Under a new rule, the Department of Transportation will consider, the federal government could require airlines to offer cash payments for long delays and mandate they provide more compensation for cancellations. Currently, no major airlines provide cash payments for passengers experiencing a controllable delay that pushes their trip more than three hours, according to the administration. That’s partly because they’re not required to by law. (Airlines must provide refunds for cancellations, but don’t have to do the same for delays.) Additionally, policies vary by airline when it comes to how vouchers and bookings for cancellations are handled.

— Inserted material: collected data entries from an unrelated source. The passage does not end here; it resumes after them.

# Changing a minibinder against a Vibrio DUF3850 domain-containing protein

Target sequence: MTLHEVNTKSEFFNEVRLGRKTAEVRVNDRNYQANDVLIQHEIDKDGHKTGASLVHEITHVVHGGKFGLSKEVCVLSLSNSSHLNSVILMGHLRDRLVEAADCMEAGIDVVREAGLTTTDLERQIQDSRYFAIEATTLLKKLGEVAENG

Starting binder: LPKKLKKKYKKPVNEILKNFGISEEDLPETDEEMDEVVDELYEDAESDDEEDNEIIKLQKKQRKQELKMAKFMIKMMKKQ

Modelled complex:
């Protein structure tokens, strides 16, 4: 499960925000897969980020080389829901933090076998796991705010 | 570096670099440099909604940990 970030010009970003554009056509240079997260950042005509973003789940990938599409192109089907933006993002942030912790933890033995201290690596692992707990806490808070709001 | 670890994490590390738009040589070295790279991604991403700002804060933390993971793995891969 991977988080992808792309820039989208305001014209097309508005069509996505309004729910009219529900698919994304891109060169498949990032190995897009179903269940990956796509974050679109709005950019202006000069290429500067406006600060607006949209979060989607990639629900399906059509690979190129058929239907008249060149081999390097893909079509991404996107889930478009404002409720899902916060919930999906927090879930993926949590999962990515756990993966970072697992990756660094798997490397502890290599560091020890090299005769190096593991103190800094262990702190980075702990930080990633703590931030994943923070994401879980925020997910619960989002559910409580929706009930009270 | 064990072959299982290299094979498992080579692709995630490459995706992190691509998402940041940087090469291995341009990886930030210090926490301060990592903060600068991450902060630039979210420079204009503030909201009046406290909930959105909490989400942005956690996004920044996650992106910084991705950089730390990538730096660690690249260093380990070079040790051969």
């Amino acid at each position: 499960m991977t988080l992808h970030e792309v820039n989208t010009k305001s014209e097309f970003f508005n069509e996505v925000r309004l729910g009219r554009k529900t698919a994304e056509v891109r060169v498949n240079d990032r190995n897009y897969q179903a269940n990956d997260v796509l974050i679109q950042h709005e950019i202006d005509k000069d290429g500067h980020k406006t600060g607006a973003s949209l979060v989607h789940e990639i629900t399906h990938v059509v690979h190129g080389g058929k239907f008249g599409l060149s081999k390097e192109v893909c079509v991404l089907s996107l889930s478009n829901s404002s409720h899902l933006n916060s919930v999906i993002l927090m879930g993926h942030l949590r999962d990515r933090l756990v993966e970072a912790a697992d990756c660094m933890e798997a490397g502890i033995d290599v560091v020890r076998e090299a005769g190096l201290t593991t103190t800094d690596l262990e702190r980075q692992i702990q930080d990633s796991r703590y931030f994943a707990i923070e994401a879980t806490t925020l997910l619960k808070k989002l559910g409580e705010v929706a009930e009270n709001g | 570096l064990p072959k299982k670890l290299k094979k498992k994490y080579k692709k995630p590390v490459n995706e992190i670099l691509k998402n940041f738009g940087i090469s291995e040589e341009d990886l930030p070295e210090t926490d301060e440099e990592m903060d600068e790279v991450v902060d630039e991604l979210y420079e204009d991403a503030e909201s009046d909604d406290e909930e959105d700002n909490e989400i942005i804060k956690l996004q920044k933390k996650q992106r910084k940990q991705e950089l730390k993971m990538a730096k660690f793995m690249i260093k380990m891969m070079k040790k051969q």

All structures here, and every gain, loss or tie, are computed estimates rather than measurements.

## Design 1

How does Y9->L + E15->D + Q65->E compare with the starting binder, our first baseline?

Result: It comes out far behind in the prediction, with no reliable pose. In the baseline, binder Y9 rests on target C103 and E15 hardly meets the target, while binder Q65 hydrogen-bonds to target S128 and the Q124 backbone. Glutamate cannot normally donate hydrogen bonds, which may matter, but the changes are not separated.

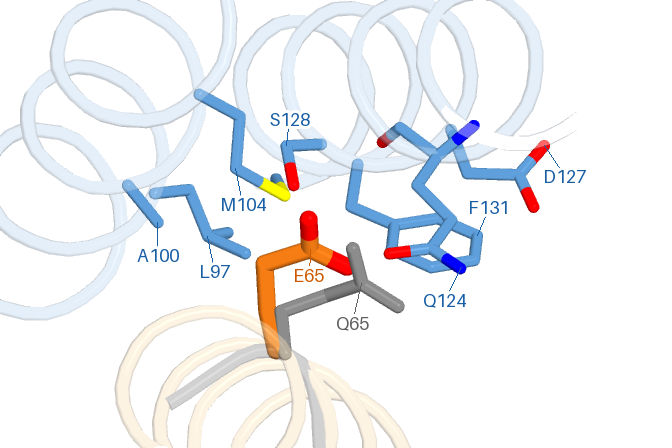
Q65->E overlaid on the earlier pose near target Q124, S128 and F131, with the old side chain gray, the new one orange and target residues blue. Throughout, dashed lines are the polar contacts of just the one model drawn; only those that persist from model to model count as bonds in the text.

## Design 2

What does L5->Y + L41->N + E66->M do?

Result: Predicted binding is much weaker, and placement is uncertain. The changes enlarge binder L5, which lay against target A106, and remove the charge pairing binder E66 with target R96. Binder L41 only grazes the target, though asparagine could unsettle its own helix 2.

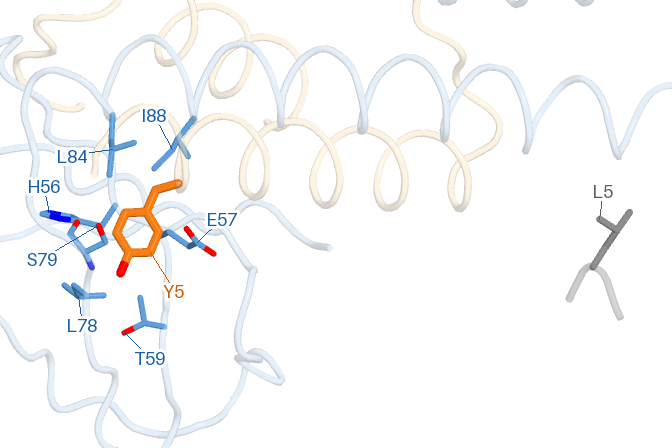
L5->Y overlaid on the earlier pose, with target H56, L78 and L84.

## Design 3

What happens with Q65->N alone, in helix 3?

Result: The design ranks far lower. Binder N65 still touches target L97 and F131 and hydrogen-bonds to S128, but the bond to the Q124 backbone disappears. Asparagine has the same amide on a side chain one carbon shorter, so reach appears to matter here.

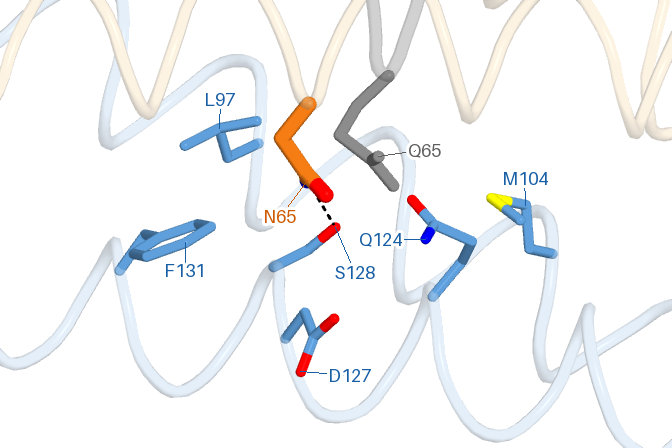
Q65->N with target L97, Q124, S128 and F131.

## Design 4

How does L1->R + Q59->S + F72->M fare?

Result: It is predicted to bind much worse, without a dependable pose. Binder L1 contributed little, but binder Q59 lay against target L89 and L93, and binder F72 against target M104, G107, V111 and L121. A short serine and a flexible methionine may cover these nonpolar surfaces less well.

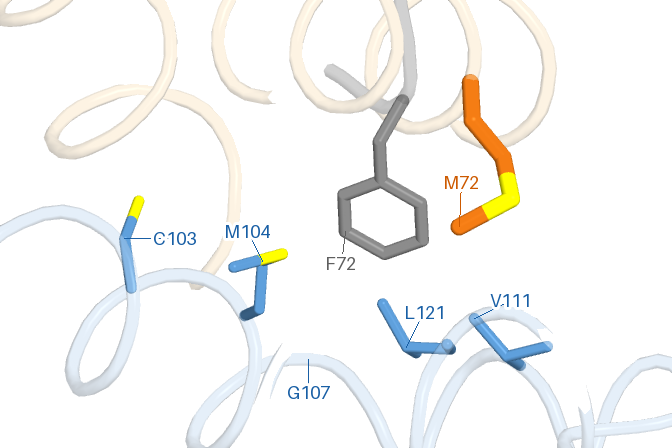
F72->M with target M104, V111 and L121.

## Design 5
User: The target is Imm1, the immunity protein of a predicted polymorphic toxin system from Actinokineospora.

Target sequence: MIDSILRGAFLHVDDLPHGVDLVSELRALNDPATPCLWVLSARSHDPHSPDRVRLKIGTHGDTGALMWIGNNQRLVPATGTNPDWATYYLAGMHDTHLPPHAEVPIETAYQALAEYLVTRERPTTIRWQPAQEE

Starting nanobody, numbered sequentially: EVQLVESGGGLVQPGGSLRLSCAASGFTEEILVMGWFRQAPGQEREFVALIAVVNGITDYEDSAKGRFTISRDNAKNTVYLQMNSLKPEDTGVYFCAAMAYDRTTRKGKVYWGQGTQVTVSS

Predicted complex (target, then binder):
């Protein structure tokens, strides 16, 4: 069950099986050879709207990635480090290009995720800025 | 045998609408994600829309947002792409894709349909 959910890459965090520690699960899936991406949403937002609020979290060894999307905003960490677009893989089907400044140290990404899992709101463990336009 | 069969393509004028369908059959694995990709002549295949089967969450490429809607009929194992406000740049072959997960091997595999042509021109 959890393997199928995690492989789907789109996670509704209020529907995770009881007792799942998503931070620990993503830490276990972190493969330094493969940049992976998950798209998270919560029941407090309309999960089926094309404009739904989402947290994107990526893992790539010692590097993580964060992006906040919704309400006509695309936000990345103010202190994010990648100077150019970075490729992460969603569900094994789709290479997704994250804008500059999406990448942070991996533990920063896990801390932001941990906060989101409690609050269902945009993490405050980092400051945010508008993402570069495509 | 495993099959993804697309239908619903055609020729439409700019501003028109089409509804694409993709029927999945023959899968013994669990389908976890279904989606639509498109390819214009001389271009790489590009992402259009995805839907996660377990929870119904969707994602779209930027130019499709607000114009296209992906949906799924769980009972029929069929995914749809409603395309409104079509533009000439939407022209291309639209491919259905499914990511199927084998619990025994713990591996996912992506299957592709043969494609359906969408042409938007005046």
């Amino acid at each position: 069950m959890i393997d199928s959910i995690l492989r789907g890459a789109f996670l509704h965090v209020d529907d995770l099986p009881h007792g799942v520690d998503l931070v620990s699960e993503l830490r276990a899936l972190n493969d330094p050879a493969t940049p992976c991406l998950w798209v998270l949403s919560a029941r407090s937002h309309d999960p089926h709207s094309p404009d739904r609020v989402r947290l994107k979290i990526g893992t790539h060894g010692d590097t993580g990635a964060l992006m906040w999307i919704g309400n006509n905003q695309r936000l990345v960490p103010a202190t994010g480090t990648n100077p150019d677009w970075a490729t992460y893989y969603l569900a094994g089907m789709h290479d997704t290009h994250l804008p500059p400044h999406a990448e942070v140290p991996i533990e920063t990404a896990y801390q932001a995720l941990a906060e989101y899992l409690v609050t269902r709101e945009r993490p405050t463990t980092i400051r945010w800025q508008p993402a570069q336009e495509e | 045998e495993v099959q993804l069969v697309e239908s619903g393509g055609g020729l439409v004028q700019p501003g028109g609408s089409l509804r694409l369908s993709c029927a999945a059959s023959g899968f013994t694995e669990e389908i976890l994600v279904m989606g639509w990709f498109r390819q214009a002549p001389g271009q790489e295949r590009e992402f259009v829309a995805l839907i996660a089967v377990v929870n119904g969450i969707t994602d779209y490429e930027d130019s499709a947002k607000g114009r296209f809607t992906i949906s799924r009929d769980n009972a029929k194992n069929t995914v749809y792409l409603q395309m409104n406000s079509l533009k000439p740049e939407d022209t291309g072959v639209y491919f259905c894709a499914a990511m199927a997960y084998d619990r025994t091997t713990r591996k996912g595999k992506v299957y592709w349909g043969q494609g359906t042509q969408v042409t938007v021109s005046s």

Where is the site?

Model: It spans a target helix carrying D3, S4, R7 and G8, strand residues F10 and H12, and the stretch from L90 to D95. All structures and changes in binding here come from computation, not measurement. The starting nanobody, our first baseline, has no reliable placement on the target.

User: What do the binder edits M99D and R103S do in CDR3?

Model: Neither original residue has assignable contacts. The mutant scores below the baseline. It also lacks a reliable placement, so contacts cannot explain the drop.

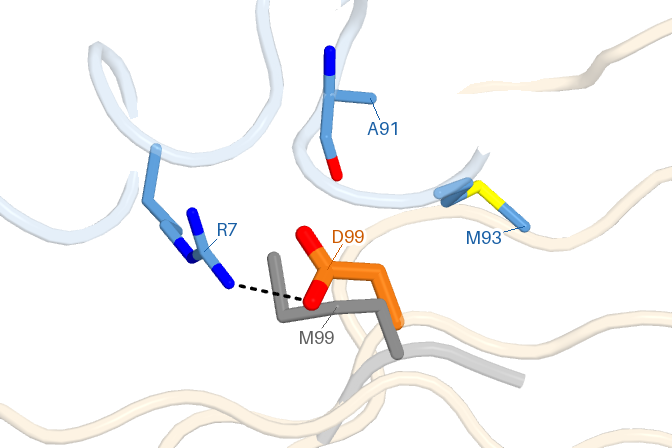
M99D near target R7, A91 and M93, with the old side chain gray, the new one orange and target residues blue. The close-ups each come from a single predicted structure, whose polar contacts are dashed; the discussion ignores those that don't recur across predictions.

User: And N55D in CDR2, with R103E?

The proposed rule is one of several consumer protection policies the White House has advanced recently. It follows an FDA proposal that enabled hearing aids to be sold over the counter, likely reducing their cost, and support for legislation introduced by Sens. Sheldon Whitehouse and Richard Blumenthal, which would limit hidden fees for hotels and ticket prices. Biden announced aspects of this push in his State of the Union address earlier this year in a bid to burnish the Democratic Party’s image ahead of 2024. Additionally, it echoes consumer protection regulations that already exist in Canada and Europe, where passengers have more defined rights than those in the US.

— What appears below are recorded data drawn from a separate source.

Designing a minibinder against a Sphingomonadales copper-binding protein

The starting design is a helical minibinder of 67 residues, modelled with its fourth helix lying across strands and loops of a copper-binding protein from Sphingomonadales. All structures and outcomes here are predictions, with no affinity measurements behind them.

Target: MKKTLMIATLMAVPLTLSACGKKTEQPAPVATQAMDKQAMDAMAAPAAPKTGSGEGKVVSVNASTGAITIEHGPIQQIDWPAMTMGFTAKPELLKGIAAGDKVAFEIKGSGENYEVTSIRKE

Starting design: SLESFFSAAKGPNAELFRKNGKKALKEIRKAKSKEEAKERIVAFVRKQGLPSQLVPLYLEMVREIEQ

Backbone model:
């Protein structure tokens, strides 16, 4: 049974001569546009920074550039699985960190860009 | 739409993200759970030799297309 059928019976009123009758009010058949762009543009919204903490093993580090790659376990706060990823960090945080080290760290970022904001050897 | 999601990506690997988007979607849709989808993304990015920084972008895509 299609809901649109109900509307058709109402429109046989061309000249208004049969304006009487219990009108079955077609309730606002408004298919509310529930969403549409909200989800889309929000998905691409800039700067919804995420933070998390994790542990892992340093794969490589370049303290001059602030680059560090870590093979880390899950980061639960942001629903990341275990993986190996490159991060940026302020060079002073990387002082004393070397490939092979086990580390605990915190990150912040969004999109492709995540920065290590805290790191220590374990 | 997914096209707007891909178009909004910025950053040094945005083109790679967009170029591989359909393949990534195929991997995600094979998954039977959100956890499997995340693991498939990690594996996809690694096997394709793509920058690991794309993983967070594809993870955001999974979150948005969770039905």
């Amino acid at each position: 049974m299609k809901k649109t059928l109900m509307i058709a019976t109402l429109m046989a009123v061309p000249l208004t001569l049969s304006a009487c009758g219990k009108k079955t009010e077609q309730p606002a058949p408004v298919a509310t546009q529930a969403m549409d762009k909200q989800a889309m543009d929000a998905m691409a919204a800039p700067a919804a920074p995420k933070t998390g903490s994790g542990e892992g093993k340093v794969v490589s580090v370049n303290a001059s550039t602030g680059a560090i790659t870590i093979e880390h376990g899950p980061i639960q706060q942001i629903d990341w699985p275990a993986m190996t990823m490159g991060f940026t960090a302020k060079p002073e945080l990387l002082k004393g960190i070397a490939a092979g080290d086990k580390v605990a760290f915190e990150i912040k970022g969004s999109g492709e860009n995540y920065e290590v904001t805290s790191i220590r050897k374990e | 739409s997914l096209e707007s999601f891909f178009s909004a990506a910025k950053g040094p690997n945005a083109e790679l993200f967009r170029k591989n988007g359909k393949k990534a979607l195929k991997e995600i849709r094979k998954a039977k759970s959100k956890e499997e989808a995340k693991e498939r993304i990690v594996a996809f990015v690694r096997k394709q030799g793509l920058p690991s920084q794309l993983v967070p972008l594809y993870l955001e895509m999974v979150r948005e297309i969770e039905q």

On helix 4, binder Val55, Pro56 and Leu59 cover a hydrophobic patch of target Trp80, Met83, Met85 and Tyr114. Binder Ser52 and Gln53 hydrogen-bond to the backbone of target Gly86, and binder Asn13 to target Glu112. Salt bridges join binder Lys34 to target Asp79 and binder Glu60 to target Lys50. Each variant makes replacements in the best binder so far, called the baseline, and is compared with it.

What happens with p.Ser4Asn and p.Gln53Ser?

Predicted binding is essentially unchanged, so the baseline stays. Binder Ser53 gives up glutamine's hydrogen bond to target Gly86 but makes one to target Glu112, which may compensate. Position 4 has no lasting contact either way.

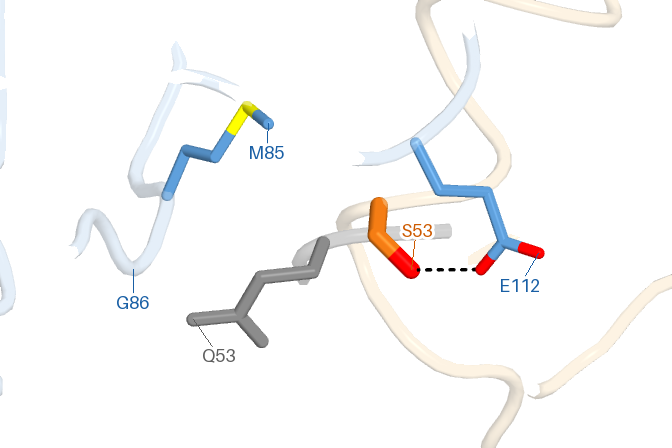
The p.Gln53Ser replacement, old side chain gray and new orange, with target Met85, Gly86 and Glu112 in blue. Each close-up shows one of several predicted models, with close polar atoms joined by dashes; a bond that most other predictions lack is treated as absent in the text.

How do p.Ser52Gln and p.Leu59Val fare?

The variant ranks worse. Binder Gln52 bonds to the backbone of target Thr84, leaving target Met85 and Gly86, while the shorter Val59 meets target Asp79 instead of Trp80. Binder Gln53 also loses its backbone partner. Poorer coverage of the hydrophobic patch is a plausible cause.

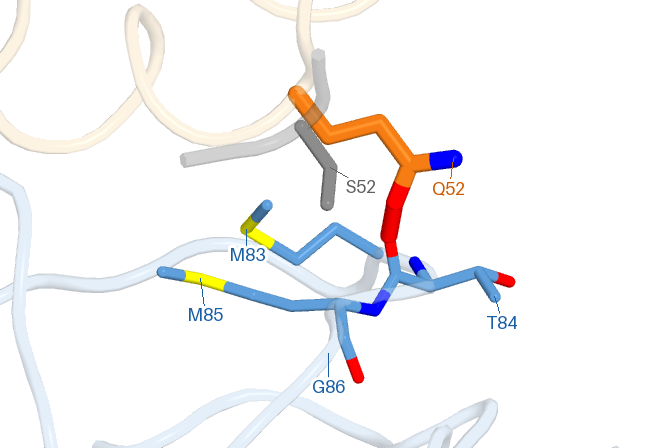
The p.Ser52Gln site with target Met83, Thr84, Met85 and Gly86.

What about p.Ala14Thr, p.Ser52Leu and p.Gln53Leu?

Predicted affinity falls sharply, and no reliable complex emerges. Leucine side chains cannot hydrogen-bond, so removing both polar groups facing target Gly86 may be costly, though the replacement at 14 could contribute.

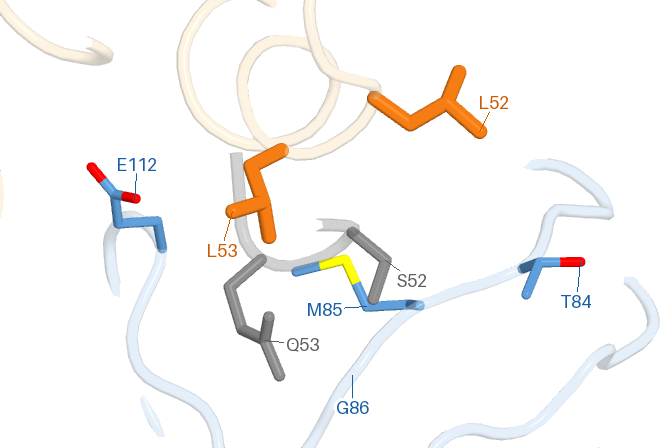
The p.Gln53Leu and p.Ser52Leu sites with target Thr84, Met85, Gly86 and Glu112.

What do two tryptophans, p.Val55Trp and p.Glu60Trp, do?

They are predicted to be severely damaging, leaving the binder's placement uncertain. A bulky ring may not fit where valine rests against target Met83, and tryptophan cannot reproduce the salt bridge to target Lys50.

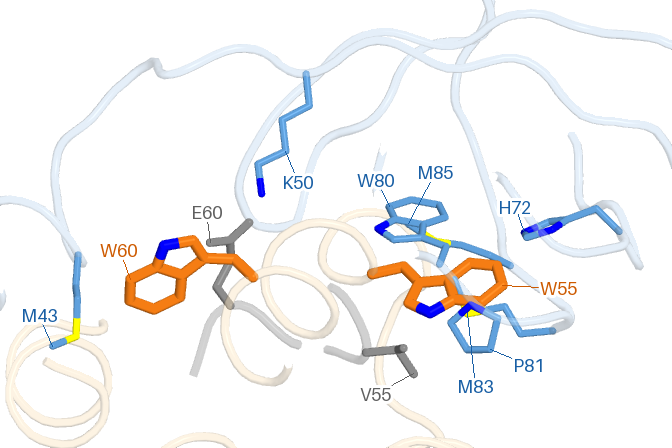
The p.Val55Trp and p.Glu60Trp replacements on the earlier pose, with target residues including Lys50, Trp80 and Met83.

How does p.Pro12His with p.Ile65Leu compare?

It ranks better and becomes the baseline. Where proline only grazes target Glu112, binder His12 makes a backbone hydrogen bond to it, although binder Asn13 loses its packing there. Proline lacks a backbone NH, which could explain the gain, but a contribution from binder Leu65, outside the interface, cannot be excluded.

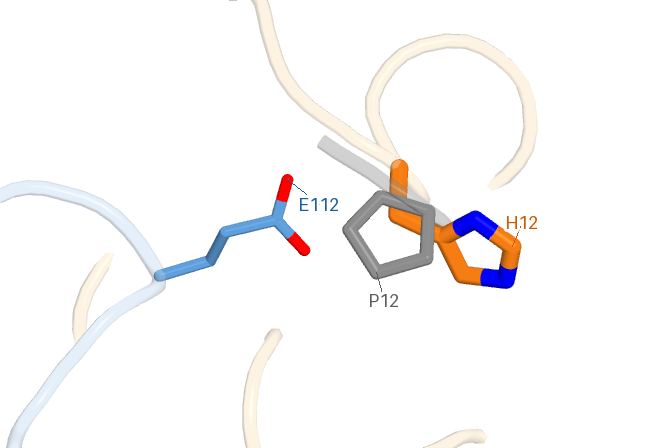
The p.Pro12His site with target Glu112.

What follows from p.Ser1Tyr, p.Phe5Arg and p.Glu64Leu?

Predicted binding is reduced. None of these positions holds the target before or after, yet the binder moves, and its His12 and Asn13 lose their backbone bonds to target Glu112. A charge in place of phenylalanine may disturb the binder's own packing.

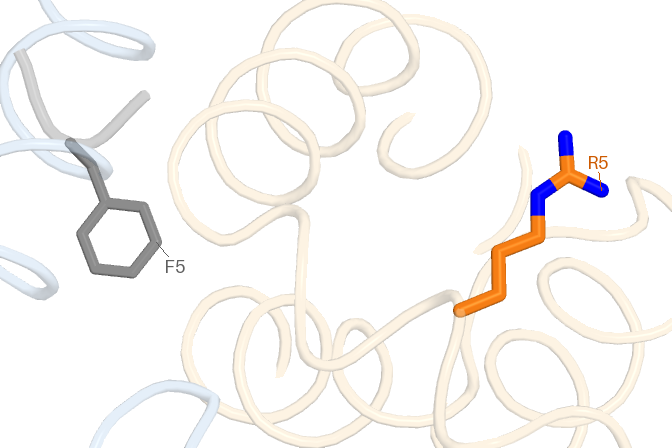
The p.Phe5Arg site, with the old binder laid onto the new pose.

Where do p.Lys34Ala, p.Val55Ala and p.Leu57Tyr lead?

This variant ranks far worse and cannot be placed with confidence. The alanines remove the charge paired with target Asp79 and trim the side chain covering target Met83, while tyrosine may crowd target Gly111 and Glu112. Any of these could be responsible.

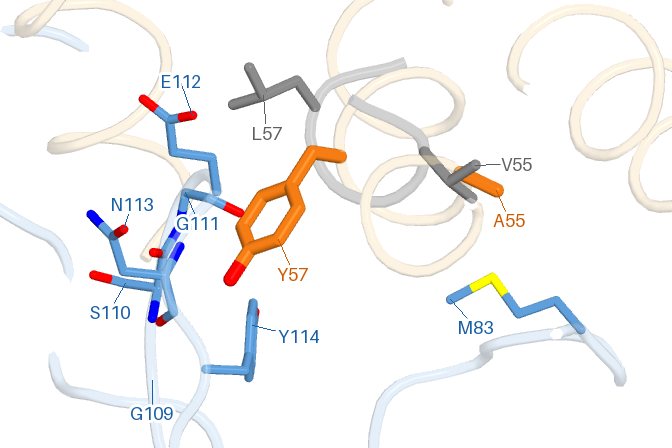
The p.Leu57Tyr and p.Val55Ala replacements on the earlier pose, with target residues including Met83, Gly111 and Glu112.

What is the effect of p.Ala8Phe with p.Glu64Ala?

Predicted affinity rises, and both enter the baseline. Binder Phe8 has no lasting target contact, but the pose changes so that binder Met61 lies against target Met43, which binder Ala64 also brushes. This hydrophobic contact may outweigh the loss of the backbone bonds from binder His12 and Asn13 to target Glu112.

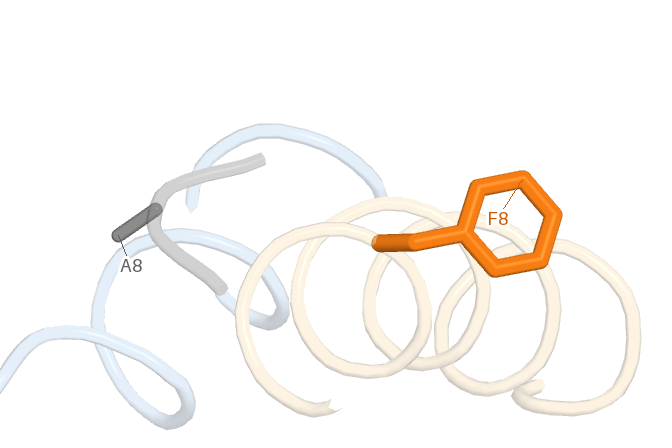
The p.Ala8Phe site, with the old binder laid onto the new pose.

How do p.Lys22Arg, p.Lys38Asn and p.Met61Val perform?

The White House is just beginning the rulemaking effort, meaning it could be months before any policy is finalized. But by making requirements stricter for airlines, the administration could pressure companies to improve their efficiency and standardize the treatment customers receive across airlines, forcing companies to subscribe to the same policies.

“This rule would fill a void,” Timothy Ravich, an aviation law expert at the University of Central Florida, told Vox. The actual impact of the rule on consumers, however, will be dependent on enforcement and airline buy-in, experts say.

The rulemaking comes amid a spike in air travel concerns: A 2022 study from DOT found that complaints were up 270 percent at the time from pre-pandemic levels. In the last year, a high-profile wave of cancellations by Southwest Airlines during the winter holiday season plus surging demand and staffing shortages have thrown these issues into sharp relief. “Get Ready for Another Hellish Summer of Air Travel,” an April Forbes headline indicative of current sentiment reads.

If the rule were approved, it could face pushback from aviation groups, and congressional Republicans could try to roll it back, a move that Biden would be able to veto. The White House push, ultimately, is intended to ensure that consumers don’t field the costs in the case of a delay or cancellation, and to send a message to consumers that Democrats are on their side.

“When an airline causes a flight cancellation or delay, passengers should not foot the bill,” Transportation Secretary Pete Buttigieg said in a statement.

Flight costs and snafus have spiked

The administration’s announcement of this rulemaking follows a spike in travel issues. Beyond airline staffing shortages and a surge in travel interest as the pandemic winds down, problems with extreme weather, aging infrastructure, and air traffic controller shortages have also contributed to these challenges. In one case, a massive tech outage of the Federal Aviation Administration’s system grounded all domestic flights temporarily earlier this year. Those issues have occurred as plane tickets have gotten more expensive, with airline prices increasing 25 percent in the last year, and outpacing inflation.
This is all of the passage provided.